Staying cool in Summer is one of the best ways to avoid dehydration and sunburn.

During Australia’s Summer season, it can be possible that there will be heat waves. So it is important to make sure you plan around those hot summer days and ensure you stay cool.

-Avoid lots of physical activities on hot summer days

-Turn on your air-conditioning!

-Close curtains, blinds, windows and doors to make sure no heat can get in

-Suck on and have lots of ice cubes. You can flavour them with cordial to add some flavour!

-Visit cool places such as a library or shopping centre to avoid the heat

-And wear summer-ready clothing

What is summer-ready clothing?

Summer ready clothing is light-coloured and loose-fitting clothing!

Wearing light-coloured clothing keeps you cooler because it reflects more sunlight than darker colours do. Dark coloured clothing can contain heat, whilst light coloured clothing will soak up less heat.
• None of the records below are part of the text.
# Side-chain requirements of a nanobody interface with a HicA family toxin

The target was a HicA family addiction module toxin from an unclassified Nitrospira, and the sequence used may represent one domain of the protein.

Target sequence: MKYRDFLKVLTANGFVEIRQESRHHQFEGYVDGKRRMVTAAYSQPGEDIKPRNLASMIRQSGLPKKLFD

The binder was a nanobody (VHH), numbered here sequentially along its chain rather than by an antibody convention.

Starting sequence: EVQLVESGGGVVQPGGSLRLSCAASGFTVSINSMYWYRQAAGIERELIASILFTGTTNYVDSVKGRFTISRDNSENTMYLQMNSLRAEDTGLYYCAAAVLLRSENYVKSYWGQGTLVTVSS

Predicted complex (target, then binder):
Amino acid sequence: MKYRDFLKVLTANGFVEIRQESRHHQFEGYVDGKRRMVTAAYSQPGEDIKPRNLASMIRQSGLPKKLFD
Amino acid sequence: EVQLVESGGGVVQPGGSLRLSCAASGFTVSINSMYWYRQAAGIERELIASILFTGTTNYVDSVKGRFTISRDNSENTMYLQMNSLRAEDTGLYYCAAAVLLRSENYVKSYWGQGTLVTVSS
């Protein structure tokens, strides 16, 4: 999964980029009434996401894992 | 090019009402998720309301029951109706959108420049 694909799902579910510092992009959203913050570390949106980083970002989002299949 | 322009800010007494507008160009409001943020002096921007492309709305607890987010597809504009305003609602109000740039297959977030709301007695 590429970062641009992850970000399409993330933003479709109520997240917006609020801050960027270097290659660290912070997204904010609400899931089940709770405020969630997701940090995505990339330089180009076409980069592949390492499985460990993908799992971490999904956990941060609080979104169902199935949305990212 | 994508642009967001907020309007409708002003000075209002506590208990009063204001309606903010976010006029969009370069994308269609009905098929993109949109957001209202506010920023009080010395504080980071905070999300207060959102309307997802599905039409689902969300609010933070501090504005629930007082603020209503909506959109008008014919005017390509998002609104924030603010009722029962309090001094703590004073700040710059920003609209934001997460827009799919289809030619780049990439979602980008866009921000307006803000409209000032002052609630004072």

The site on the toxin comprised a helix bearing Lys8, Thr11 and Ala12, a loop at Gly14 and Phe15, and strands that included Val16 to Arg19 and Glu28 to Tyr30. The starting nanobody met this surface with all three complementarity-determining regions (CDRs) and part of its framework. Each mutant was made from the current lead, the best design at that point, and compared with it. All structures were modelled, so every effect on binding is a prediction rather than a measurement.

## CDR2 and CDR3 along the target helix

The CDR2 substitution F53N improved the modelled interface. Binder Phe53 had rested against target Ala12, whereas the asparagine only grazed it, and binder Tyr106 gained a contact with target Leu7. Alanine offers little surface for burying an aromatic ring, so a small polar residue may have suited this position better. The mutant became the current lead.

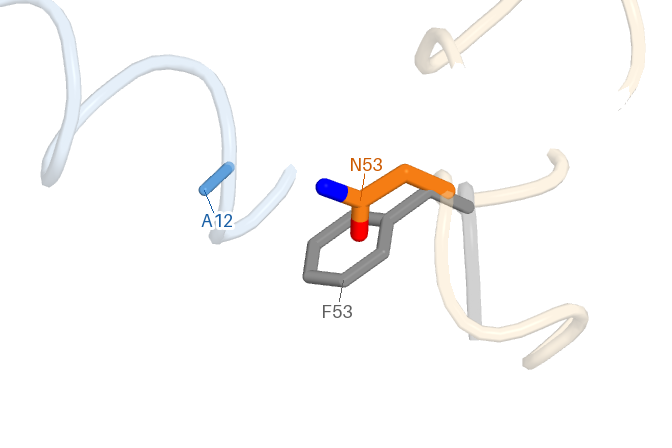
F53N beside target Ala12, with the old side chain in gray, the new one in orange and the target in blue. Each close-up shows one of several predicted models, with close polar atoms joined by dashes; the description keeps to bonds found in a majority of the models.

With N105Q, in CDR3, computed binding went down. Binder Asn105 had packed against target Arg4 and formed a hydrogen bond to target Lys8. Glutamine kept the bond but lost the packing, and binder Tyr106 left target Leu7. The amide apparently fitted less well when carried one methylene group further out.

It is reducing body temperature and decreasing the chances of heatstroke.

Loose-fitting clothes are great because they don’t hold in body heat as tight clothes do. This is increasing the amount of cool air, which can circulate and reduce heatstroke.

Have cold showers in the morning or evening. This can help prevent the risk of heatstroke and reduce fatigue during the day whilst doing fun activities.

Tip #4 Have a plan

Having a plan can be super important, whether it be about camping or day-to-day activities. A plan on what activities you will be doing is super important in the summer season. If the weather is forecasted to be super hot, make sure you plan out what you might need for that day and how to avoid the heat. Bring along any emergency supplies, sunscreen, water or a safety kit to ensure you will be safe in the heat.

Tip #5 Learn First Aid!

First aid can be necessary and super useful in the summer months, with physical activity and increased health risks of minor and major injuries. First aid can help in any situation, with burns caused by heating metals, sunburn scars, cuts and bruises, and even unconsciousness caused by heatstroke.

A first aid course will help you be prepared for any situation that comes your way! It can also teach you about important things you should have in your summer first aid kit, which includes some of the items discussed in this article.